Minimum Distance (au)
0.000207036775709591
2016-Mar-08 00:06   
Is that as scary as it looks?
http://ssd.jpl.nasa.gov/sbdb.cgi?sstr=2013%20TX68;orb=1;old=0;cov=0;log=0;cad=1#cad
When the debate is lost,
slander becomes the tool of the loser.
Socrates

space otter



well actually it's even scarier...IF you want to play what if


uncertain orbit...what if they have the day wrong they're now saying march 7th


total solar eclipse on march 9  - what if some can see it coming

there's just something about this eclipse that I can't put my finger on but it's been bugging me for awhile now

what if communication goes down
maybe it will just take out some satellites  :o
get the old cb's out     ;D       see ya on the back side 10-4  oh maybe that's flip side..dang ::)
hey good buddy   any truckers out there ? ;)

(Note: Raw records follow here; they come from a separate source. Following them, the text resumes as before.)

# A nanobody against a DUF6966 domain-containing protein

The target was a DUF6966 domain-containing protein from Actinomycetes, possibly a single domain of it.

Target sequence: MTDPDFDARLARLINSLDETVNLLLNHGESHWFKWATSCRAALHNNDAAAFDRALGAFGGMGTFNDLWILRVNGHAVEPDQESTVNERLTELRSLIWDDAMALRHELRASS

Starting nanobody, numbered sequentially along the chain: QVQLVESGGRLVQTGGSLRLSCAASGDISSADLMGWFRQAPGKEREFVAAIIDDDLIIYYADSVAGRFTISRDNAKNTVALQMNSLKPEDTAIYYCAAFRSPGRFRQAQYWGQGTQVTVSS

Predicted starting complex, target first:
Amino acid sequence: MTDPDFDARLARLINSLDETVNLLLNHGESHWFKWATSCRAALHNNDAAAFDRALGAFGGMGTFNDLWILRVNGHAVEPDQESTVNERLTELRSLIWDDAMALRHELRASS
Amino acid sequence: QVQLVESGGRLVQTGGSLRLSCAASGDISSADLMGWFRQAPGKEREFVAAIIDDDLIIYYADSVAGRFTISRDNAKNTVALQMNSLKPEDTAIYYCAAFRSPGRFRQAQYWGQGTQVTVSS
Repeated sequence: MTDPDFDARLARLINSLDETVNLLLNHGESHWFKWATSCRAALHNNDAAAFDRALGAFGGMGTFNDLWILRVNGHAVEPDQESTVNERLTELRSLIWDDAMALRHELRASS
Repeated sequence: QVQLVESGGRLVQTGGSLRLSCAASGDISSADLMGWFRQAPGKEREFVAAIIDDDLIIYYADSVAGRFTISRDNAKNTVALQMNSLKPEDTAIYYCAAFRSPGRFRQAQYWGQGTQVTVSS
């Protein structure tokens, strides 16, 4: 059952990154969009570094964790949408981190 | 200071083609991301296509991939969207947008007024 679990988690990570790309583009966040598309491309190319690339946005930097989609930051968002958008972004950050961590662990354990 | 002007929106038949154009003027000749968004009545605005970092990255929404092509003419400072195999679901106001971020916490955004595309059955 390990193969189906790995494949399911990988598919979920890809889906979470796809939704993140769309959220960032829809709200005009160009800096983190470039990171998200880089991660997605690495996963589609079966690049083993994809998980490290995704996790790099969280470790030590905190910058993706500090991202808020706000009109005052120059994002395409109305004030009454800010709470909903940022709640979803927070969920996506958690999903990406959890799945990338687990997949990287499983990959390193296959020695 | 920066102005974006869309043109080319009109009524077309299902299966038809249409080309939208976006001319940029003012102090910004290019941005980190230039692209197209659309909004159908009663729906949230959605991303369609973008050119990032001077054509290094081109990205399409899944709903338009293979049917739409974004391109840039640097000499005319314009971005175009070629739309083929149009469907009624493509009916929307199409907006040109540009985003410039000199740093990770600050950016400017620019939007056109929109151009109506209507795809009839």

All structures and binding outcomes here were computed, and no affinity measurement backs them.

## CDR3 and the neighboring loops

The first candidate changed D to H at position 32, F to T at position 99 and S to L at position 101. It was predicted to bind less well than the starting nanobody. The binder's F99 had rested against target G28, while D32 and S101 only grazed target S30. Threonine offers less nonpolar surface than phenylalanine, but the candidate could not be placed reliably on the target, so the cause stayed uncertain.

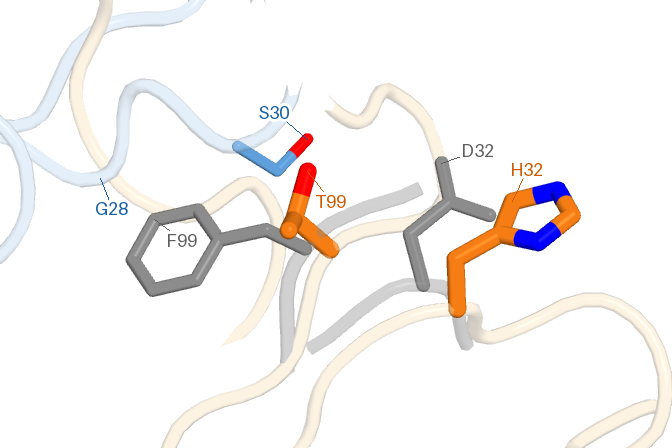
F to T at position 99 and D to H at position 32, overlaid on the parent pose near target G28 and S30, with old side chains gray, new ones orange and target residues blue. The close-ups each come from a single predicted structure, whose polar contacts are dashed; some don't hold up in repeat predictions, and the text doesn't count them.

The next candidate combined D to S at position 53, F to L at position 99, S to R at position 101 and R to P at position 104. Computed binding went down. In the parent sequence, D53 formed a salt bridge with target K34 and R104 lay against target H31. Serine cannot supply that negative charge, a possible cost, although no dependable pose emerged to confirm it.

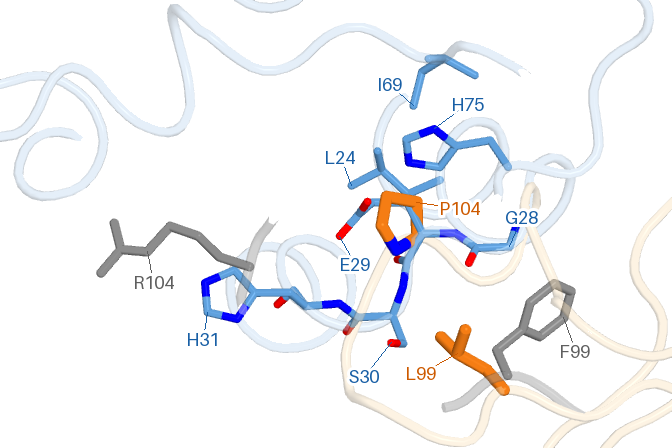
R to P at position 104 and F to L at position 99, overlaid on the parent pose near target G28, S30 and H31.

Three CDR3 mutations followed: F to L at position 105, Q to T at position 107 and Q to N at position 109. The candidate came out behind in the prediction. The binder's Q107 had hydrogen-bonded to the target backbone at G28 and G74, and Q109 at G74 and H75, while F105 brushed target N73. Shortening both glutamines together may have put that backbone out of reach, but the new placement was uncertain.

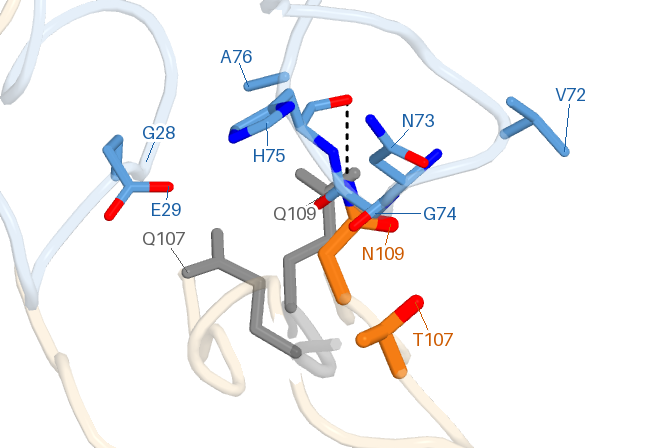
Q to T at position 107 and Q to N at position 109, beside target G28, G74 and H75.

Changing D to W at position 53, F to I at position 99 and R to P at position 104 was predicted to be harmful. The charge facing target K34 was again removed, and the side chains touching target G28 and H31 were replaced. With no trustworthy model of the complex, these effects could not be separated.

..........................

http://www.nbcbayarea.com/news/local/Astronomers-Not-Sure-How-Close-Asteroid-Will-Come-to-Earth--369749361.html

vid at link

He estimates the asteroid to be 80 to 170 feet in length, and will pass by the planet sometime between 5:30 a.m. and 4:06 p.m. PST on March 7.

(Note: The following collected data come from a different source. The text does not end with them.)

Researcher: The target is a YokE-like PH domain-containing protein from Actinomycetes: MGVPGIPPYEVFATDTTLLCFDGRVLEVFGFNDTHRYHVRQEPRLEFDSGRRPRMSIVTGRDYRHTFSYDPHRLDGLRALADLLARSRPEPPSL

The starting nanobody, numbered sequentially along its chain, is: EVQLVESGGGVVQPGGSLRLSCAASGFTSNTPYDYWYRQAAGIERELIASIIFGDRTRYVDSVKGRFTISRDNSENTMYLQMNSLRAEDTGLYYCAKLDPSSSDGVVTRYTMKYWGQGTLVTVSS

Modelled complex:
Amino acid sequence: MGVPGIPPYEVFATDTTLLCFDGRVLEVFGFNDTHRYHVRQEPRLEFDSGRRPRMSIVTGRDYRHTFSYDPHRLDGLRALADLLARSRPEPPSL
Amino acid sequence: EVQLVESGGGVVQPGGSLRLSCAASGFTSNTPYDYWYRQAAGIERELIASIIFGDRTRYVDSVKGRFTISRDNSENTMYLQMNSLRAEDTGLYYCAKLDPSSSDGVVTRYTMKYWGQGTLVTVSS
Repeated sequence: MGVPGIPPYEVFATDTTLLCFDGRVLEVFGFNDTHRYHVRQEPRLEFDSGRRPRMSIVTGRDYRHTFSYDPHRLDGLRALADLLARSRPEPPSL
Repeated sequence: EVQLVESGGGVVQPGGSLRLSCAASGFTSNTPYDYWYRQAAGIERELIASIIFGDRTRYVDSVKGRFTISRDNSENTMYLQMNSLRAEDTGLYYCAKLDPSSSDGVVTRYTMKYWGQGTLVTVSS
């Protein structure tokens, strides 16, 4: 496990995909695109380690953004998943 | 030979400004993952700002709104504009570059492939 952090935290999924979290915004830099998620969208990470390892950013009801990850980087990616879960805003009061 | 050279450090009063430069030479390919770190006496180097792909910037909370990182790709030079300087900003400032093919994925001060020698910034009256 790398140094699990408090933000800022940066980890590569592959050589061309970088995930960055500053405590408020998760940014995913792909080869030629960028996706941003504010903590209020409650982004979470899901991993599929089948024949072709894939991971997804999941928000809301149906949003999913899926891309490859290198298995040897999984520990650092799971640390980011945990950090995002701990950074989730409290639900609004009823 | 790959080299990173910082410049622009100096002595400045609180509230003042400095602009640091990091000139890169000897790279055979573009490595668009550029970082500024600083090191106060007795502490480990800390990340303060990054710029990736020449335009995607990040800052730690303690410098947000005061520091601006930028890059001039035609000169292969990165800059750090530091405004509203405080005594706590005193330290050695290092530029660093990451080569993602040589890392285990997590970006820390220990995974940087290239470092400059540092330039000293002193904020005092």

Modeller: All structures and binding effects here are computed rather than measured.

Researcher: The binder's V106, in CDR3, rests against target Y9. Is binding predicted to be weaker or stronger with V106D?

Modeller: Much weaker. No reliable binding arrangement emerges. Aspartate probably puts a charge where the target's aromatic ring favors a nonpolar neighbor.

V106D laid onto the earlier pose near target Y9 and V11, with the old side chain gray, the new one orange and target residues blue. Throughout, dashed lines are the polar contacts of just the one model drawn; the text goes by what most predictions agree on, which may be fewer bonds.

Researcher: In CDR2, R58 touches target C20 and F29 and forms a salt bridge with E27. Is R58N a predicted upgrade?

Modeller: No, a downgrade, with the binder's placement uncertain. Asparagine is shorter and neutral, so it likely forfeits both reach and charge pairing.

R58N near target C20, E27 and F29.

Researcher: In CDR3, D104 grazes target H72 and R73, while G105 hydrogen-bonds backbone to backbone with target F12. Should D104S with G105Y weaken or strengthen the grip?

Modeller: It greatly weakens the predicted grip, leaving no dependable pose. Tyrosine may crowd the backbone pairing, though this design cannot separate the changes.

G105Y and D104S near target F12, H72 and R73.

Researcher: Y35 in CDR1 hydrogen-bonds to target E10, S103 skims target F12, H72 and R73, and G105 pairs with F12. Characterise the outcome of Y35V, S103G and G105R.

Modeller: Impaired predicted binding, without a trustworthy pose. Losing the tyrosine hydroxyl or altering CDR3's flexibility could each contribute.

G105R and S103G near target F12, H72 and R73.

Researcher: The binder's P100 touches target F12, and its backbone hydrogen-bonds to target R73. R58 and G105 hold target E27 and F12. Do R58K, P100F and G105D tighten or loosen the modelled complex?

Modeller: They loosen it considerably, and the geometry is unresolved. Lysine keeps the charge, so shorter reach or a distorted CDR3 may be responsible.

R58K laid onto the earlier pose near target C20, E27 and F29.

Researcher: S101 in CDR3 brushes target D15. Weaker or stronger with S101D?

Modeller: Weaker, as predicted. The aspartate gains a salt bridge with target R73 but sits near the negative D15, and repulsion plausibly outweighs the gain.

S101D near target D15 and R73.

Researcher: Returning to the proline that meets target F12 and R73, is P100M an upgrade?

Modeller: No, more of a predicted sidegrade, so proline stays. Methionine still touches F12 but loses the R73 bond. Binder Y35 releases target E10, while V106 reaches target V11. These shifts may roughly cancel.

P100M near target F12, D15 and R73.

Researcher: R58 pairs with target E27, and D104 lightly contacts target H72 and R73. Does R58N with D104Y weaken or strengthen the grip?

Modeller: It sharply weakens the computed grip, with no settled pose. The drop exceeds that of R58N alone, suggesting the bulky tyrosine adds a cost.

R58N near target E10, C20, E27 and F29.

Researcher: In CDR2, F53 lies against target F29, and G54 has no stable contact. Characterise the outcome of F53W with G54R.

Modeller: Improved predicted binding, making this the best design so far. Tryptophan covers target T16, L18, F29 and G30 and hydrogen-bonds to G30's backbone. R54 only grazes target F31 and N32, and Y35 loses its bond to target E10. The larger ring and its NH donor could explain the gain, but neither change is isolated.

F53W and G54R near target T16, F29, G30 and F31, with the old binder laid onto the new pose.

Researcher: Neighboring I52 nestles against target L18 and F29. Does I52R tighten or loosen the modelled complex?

"The asteroid is not going to hit us. There's no concern about that. It will miss us. It's just a matter of by how much," McKeegan.

..................................


March 8, 2016 – March 9, 2016 — Total Solar Eclipse
The total solar eclipse will be visible from parts of Indonesia including Sumatra, Borneo, and Sulawesi, and from locations in the Pacific Ocean.

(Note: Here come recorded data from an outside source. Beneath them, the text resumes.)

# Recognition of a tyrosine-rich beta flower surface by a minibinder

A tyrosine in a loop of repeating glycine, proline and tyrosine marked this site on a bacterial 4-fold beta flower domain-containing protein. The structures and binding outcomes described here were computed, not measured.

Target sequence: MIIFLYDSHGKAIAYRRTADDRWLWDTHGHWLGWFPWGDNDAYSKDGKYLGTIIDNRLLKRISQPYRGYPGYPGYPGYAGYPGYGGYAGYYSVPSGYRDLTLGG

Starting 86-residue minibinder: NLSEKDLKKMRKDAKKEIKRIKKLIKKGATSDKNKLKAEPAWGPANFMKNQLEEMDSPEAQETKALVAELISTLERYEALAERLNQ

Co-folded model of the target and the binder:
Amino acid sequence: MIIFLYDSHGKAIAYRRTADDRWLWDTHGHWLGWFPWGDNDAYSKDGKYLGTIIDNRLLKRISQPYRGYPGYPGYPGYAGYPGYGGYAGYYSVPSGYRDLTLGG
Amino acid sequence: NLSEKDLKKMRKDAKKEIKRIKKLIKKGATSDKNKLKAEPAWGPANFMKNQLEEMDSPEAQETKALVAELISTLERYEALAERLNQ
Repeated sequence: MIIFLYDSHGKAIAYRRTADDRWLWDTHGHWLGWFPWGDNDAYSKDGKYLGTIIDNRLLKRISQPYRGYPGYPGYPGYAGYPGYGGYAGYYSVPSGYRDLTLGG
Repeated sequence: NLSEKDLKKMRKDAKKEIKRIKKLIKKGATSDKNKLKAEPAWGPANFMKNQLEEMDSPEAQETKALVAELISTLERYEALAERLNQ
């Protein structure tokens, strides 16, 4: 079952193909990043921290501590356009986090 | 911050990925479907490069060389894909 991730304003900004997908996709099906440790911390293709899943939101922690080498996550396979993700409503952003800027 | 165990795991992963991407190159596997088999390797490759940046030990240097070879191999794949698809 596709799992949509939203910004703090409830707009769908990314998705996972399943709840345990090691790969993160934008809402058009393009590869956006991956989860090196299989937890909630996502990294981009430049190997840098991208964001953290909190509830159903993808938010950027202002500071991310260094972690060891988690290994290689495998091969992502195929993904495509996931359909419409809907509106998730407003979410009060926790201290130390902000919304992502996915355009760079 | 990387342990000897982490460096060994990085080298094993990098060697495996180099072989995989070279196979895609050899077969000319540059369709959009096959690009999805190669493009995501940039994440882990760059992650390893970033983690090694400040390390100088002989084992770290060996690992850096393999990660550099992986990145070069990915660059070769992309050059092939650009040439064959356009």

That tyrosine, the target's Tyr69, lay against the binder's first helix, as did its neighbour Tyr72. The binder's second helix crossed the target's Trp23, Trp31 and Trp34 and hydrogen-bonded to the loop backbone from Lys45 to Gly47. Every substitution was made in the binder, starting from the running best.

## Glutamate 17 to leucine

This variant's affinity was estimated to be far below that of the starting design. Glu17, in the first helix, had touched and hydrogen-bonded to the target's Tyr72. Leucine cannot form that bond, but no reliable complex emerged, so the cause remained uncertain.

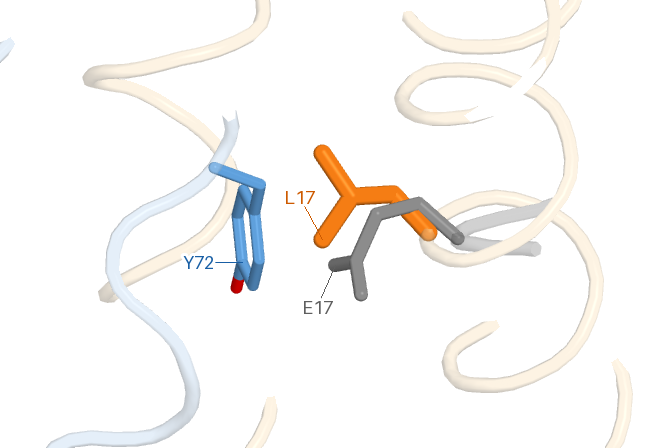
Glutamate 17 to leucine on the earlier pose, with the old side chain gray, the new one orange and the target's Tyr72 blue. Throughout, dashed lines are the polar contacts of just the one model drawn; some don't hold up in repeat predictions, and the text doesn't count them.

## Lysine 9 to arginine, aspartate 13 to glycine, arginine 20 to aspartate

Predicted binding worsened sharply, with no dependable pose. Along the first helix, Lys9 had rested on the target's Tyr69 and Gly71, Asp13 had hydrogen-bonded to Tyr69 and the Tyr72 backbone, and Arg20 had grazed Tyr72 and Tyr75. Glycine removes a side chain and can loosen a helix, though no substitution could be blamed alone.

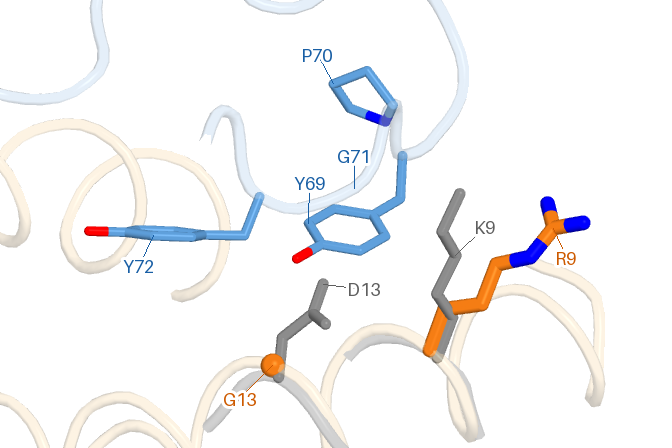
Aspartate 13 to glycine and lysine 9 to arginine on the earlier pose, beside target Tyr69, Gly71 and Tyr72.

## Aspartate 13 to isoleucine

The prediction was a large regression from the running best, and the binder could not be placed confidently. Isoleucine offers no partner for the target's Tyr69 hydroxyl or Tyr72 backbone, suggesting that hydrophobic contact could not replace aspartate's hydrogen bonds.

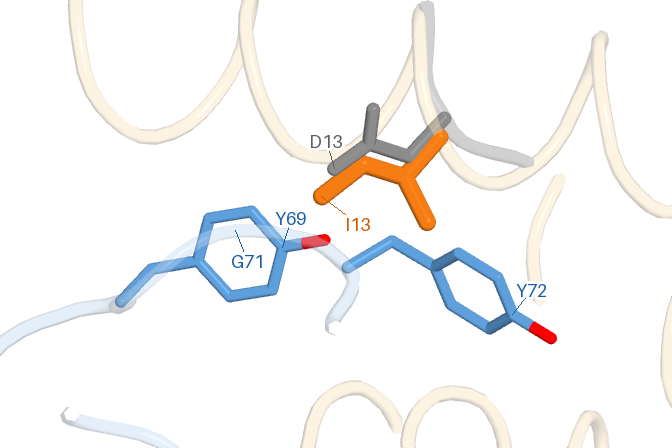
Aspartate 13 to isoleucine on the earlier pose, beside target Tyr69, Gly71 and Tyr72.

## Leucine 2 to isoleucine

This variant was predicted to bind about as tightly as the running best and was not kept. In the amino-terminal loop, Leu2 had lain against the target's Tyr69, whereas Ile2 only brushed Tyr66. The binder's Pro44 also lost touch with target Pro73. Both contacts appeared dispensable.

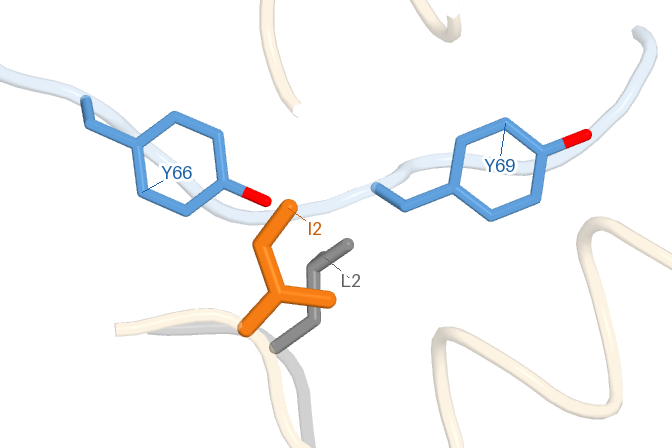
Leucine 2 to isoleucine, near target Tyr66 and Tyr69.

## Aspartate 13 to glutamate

Observers in northern and eastern Australia, in South Asia, and in East Asia will be able to see a partial eclipse.

The eclipse will begin at 23:19 UTC on March 8, 2016, and its maximum point will take place at 01:59 UTC on March 9, 2016. Totality will last for 4 minutes and 9 seconds.

Phenomena to look for during totality ?

http://www.timeanddate.com/eclipse/solar/2016-march-9


ArMaP

#10
Quote from: Dyna on February 24, 2016, 08:30:20 PM
Minimum Distance (au)
0.000207036775709591
2016-Mar-08 00:06   
Is that as scary as it looks?
Let me see...
149597870700*0.000207036775709591=30972260.8 metres=30972.26km

I'm not scared. :)

Also, with that size, even if it hits, it's going to affect just a small area.

robomont

armap check your math.
i think your decimal is off or yall may do it different
ive never been much for rules.
being me has its priviledges.

Dumbledore

robomont

ive never been much for rules.
being me has its priviledges.

Dumbledore

robomont

my bad its the way the screen looked.you are right
ive never been much for rules.
being me has its priviledges.

Dumbledore

Dyna

Quote from: ArMaP on February 24, 2016, 11:58:36 PM
Let me see...
149597870700*0.000207036775709591=30972260.8 metres=30972.26km

I'm not scared. :)
Also, with that size, even if it hits, it's going to affect just a small area.

I don't understand how it works but 0.000207036775709591AU min distance sounds like nearly no percent of an AU from us? what did you divide by?

I'm not scared they seem to be missing West Coast now days :)
When the debate is lost,
slander becomes the tool of the loser.